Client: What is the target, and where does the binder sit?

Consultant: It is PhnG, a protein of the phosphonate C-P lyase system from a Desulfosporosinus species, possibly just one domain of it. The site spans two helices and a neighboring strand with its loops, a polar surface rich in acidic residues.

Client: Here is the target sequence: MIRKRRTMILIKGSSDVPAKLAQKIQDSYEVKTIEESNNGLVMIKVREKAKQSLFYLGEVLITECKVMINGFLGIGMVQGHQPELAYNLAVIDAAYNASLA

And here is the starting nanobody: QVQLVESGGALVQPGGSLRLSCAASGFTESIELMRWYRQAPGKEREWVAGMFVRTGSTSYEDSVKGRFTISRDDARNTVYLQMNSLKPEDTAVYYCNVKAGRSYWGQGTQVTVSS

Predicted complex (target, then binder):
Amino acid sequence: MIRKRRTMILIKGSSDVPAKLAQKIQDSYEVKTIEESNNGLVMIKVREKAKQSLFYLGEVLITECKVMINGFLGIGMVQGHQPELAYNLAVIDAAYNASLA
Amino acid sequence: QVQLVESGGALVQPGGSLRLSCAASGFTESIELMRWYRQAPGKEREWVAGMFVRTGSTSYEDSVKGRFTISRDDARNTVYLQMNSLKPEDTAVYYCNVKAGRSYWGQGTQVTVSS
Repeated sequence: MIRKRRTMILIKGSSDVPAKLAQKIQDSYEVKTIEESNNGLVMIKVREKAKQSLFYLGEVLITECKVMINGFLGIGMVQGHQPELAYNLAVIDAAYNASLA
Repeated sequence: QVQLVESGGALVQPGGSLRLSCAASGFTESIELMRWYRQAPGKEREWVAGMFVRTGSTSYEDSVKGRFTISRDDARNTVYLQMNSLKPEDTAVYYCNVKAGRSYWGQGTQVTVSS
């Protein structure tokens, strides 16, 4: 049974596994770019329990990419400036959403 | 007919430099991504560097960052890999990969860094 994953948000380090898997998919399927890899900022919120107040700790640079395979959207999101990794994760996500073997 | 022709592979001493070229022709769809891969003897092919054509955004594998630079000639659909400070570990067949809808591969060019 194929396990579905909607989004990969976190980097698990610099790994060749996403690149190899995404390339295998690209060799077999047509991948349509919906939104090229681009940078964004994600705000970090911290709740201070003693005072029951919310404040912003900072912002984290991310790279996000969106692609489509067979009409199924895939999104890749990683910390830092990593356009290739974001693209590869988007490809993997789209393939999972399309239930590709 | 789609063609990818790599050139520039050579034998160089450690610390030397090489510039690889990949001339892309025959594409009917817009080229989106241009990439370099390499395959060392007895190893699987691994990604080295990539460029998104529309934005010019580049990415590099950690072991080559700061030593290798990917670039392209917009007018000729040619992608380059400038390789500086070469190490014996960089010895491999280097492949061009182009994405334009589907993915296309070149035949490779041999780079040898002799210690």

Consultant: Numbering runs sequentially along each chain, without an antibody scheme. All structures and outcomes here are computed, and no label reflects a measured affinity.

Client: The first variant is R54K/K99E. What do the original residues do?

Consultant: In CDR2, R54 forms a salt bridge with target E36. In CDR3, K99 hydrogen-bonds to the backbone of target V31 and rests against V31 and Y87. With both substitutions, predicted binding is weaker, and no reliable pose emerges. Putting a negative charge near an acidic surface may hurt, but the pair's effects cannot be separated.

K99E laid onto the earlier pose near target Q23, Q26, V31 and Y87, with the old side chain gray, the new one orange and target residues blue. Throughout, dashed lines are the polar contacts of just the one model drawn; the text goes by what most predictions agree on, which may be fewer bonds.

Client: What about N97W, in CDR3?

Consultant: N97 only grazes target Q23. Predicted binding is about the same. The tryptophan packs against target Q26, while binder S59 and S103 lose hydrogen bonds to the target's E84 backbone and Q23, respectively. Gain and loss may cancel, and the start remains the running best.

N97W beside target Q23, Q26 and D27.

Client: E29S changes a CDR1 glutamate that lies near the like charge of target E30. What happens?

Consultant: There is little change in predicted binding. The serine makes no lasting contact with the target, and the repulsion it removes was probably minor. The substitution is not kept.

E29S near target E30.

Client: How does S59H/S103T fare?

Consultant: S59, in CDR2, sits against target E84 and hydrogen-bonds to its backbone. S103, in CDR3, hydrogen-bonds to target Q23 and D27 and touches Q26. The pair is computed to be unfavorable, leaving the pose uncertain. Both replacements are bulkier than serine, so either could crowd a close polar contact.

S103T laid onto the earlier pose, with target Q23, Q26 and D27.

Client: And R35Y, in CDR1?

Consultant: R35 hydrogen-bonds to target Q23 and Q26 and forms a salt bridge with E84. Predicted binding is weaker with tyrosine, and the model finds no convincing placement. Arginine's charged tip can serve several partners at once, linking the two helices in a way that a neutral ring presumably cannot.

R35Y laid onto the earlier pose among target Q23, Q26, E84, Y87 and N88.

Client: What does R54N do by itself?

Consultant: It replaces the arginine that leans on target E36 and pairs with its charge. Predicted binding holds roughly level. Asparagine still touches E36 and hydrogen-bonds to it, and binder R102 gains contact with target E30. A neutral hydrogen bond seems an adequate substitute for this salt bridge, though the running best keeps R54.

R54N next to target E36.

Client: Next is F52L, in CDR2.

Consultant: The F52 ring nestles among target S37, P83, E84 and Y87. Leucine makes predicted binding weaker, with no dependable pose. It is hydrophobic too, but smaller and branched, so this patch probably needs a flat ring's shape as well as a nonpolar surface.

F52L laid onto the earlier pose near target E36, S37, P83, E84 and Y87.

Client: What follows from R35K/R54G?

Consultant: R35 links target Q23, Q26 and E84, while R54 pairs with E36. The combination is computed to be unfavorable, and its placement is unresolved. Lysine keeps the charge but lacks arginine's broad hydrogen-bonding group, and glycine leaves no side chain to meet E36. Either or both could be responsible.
____________________
▶ **Exercise goal**
Report every line above that has the string "Amino" in it.

▶ **Problem solution**
Amino acid sequence: MIRKRRTMILIKGSSDVPAKLAQKIQDSYEVKTIEESNNGLVMIKVREKAKQSLFYLGEVLITECKVMINGFLGIGMVQGHQPELAYNLAVIDAAYNASLA
Amino acid sequence: QVQLVESGGALVQPGGSLRLSCAASGFTESIELMRWYRQAPGKEREWVAGMFVRTGSTSYEDSVKGRFTISRDDARNTVYLQMNSLKPEDTAVYYCNVKAGRSYWGQGTQVTVSS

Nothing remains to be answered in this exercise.